Below are the entries. Print only the lines starting at the one with "Consultant: It gives" and ending at the one with "Consultant: The predicted", exactly, with no pictures.

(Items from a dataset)
------------------------

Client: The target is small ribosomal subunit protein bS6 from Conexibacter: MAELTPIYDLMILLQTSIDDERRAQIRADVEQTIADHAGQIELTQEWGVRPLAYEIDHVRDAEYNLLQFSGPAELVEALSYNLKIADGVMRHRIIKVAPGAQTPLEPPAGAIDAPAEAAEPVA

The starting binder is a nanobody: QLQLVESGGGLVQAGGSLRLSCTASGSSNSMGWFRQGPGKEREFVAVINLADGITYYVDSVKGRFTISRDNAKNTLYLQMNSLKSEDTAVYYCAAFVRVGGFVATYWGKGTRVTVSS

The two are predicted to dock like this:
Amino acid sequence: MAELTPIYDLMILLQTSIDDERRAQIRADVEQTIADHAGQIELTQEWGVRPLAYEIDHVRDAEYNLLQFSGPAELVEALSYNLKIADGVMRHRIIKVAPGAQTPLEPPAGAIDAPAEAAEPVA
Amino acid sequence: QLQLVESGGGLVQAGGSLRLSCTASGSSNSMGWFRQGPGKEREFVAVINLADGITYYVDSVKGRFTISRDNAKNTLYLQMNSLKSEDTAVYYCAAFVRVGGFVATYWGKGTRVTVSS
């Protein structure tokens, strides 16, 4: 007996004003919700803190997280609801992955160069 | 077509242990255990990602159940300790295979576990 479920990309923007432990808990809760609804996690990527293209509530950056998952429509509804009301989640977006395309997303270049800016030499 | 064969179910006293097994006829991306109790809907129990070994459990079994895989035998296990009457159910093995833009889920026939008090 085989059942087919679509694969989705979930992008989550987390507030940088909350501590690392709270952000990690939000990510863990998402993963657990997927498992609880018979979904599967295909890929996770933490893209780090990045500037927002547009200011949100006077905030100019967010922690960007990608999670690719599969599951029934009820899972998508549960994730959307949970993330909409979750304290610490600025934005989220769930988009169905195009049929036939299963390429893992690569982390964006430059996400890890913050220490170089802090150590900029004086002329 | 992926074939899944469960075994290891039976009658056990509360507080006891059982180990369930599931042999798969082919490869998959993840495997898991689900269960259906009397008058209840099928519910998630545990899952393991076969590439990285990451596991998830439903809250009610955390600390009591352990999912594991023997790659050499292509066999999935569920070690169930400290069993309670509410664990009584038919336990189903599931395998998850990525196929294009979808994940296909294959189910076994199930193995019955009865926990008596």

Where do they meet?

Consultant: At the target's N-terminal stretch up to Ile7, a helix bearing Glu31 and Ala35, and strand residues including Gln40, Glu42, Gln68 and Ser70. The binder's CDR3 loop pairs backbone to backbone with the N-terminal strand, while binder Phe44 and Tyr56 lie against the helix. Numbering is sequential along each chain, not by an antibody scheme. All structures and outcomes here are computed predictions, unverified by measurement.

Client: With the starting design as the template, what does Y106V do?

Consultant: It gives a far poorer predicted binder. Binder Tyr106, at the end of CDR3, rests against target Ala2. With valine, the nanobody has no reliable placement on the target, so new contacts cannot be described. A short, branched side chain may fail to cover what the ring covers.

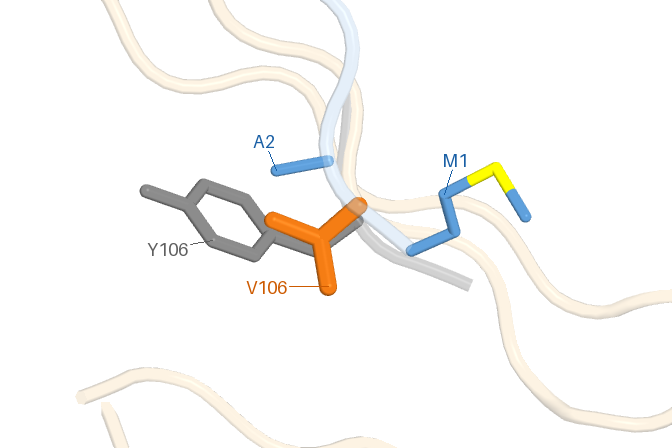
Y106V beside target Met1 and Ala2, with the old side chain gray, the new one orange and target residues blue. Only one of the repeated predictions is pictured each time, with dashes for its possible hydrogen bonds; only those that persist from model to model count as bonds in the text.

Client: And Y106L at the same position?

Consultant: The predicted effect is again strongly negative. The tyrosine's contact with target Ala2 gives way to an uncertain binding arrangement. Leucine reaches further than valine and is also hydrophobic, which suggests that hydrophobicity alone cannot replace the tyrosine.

------------------------

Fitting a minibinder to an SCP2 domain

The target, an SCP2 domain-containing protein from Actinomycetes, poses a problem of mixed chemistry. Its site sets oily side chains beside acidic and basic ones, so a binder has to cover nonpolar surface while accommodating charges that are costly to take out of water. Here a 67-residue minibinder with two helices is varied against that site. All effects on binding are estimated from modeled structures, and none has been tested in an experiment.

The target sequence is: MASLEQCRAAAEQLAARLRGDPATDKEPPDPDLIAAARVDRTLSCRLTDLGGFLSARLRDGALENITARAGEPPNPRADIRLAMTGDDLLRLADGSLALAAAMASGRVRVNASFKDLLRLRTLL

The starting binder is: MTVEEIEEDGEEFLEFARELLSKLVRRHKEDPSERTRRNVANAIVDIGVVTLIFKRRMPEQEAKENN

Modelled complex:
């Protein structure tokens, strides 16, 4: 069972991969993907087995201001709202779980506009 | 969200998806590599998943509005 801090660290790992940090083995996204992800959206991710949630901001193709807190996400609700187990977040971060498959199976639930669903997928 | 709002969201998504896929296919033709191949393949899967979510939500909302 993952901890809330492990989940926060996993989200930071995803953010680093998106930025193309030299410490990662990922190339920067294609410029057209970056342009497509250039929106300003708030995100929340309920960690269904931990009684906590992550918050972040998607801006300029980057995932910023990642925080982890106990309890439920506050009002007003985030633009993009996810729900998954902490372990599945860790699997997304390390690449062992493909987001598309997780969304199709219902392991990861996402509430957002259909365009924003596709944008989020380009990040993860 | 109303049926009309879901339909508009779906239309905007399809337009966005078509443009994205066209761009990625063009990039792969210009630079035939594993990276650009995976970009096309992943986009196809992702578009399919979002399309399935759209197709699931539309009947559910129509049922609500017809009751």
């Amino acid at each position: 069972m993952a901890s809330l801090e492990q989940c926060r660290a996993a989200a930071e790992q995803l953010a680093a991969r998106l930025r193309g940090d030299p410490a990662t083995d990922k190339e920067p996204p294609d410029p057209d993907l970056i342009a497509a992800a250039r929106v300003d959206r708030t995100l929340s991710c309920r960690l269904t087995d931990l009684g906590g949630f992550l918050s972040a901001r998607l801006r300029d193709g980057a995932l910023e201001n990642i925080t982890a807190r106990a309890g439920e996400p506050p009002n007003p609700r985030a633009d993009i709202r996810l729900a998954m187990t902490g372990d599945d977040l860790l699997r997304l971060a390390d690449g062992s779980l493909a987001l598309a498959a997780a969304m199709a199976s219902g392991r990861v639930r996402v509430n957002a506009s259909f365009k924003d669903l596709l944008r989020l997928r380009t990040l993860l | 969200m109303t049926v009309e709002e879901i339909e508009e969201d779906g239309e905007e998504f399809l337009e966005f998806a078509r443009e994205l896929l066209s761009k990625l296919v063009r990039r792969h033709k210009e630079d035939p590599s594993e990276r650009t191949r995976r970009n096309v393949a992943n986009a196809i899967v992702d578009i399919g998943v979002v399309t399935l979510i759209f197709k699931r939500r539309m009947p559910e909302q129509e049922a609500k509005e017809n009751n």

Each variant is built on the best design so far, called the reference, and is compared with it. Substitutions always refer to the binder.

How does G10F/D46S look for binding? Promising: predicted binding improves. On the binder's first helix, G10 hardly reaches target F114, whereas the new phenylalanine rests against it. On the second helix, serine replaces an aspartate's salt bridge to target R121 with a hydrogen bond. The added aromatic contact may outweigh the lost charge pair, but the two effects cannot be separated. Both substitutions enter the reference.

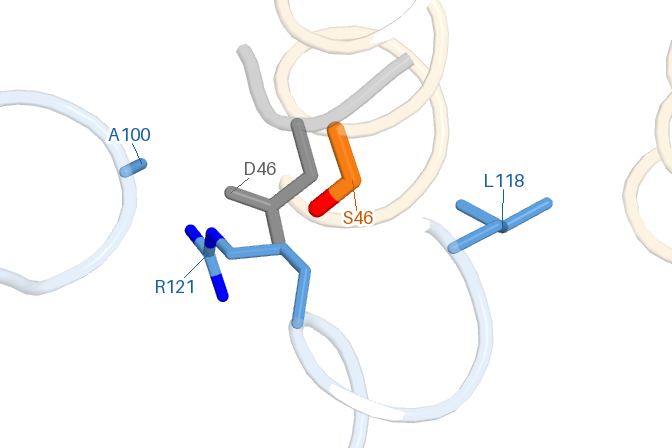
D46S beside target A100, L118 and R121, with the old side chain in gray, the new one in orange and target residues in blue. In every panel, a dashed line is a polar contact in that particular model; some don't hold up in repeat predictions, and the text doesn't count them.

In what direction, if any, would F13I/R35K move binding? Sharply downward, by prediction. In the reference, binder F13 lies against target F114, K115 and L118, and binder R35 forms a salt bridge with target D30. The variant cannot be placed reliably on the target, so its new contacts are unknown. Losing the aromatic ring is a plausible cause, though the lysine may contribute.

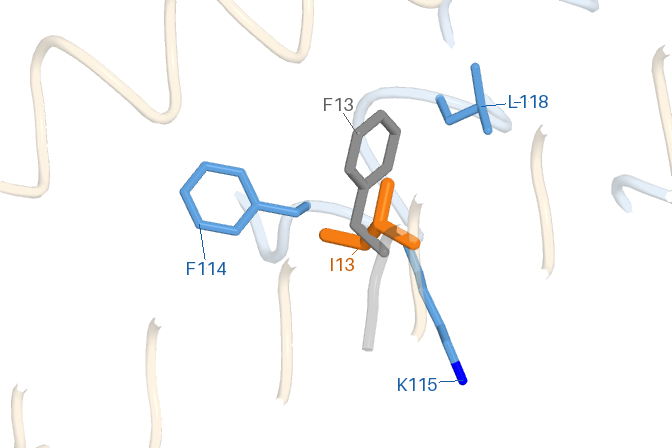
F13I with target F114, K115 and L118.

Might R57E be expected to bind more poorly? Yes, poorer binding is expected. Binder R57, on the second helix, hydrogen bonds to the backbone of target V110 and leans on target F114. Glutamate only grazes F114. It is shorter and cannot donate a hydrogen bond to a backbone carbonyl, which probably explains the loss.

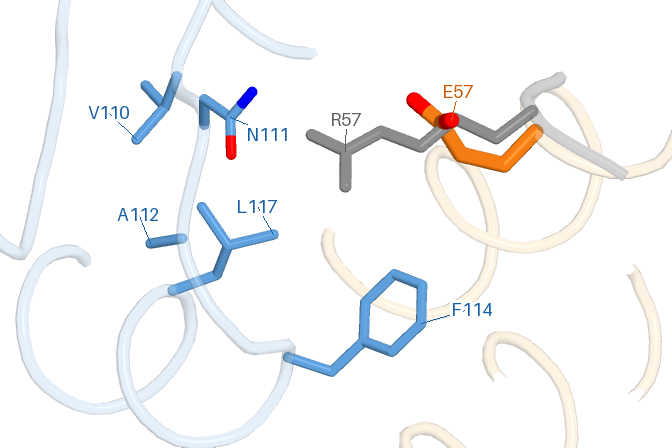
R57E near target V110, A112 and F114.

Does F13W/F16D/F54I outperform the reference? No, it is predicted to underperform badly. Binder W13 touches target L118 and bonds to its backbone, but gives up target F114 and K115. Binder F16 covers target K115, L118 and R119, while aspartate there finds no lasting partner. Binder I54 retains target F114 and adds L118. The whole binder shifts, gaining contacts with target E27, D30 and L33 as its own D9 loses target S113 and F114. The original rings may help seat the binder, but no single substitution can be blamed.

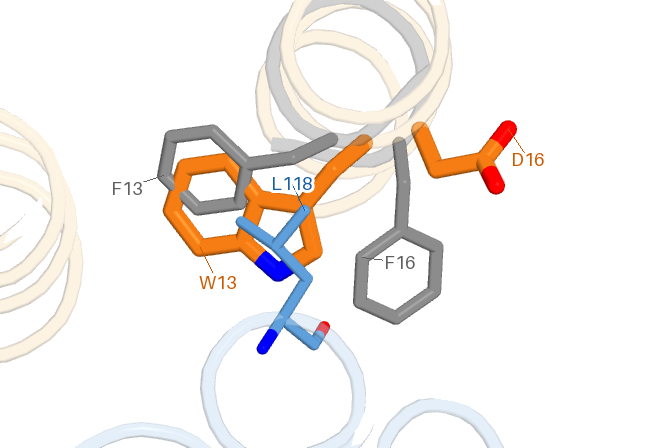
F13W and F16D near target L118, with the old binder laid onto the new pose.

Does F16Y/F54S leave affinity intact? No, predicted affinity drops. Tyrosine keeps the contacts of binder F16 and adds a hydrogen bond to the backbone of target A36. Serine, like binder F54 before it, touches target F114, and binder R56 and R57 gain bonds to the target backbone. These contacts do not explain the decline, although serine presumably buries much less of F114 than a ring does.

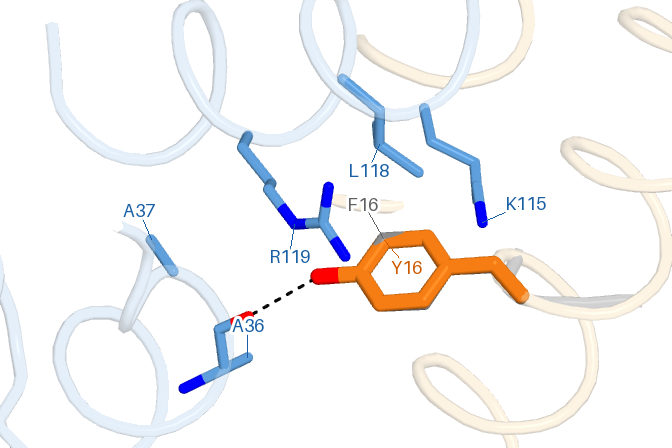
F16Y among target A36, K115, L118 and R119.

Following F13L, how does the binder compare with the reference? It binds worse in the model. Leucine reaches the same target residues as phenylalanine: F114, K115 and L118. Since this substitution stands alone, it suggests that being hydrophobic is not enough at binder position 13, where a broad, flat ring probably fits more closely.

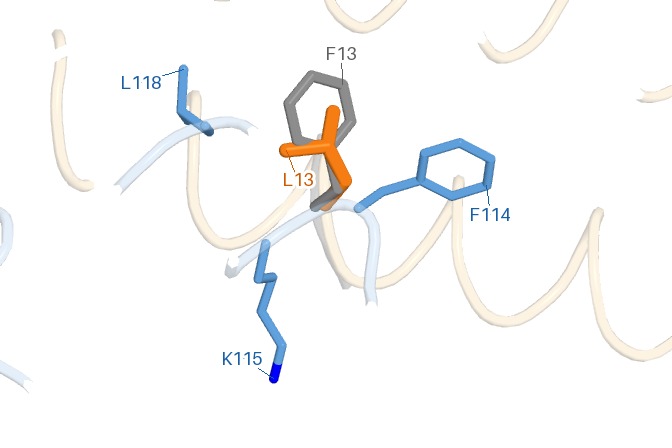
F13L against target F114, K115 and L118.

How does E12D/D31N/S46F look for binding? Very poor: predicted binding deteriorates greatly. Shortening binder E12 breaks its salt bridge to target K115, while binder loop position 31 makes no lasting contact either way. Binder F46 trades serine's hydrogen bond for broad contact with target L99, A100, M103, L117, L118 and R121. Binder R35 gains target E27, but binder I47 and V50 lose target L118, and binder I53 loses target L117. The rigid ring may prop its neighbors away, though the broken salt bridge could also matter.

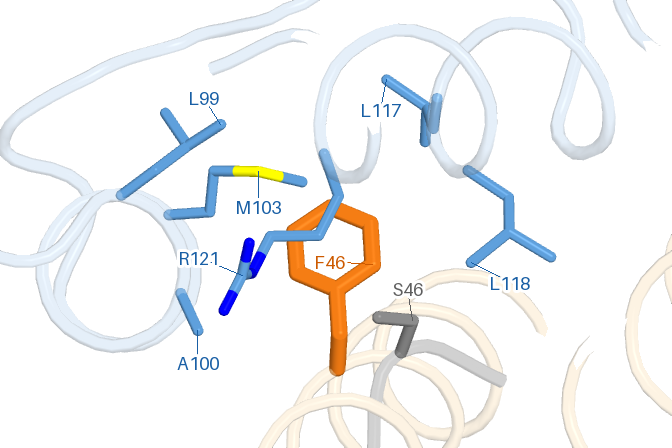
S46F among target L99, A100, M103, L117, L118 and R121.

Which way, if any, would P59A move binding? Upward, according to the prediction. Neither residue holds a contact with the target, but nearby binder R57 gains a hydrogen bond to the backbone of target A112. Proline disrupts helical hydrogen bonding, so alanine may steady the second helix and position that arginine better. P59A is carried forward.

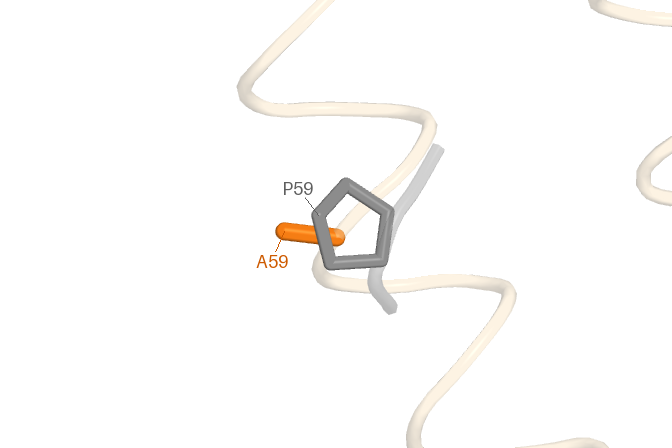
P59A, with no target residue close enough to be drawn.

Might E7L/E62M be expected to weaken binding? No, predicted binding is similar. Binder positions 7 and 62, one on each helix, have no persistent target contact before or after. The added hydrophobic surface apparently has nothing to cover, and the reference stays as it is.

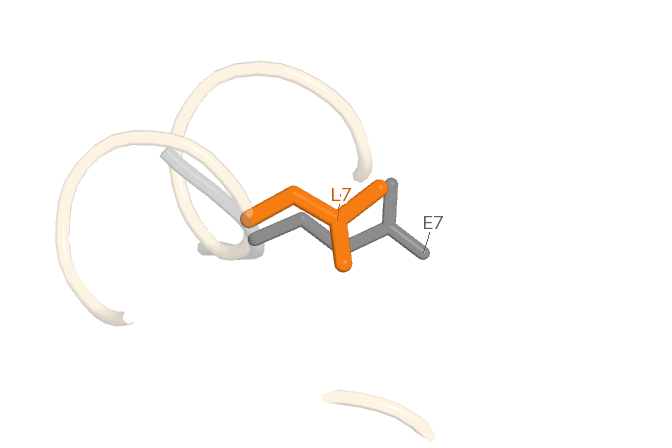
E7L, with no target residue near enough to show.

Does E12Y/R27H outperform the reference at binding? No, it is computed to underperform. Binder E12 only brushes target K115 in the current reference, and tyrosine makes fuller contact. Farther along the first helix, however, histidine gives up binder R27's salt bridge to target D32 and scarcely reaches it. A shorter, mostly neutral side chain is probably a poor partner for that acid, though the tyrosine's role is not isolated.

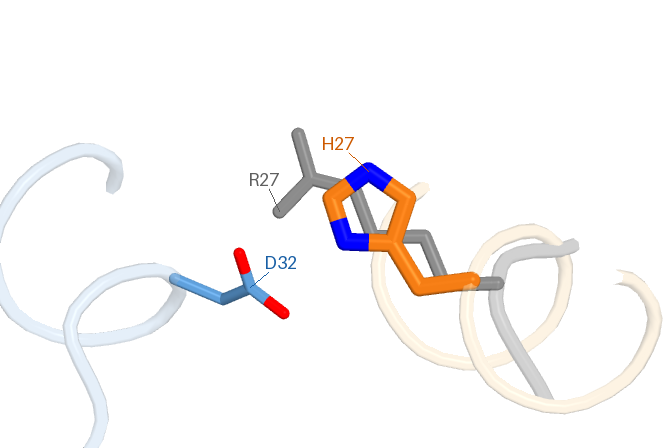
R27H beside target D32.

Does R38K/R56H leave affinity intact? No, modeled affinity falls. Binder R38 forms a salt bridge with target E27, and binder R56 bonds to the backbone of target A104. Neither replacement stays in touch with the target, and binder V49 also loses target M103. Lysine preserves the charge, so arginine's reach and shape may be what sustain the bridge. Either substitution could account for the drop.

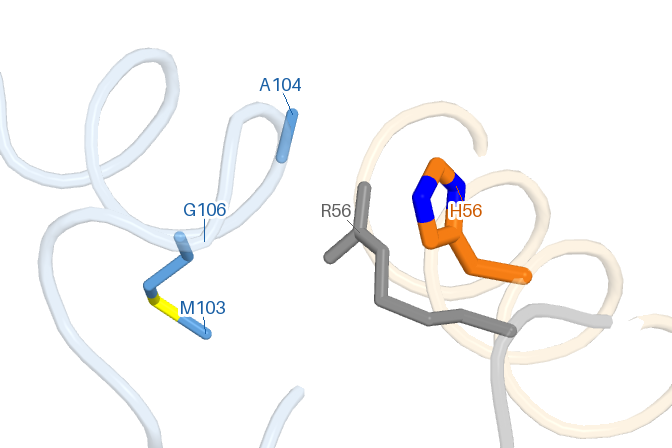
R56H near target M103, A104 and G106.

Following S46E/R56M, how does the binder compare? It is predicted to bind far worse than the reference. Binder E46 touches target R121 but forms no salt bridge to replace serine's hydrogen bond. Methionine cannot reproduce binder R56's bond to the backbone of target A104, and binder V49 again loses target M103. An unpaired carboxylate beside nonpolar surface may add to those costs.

------------------------

Response box =
Consultant: It gives a far poorer predicted binder. Binder Tyr106, at the end of CDR3, rests against target Ala2. With valine, the nanobody has no reliable placement on the target, so new contacts cannot be described. A short, branched side chain may fail to cover what the ring covers.

Y106V beside target Met1 and Ala2, with the old side chain gray, the new one orange and target residues blue. Only one of the repeated predictions is pictured each time, with dashes for its possible hydrogen bonds; only those that persist from model to model count as bonds in the text.

Client: And Y106L at the same position?

Consultant: The predicted effect is again strongly negative. The tyrosine's contact with target Ala2 gives way to an uncertain binding arrangement. Leucine reaches further than valine and is also hydrophobic, which suggests that hydrophobicity alone cannot replace the tyrosine.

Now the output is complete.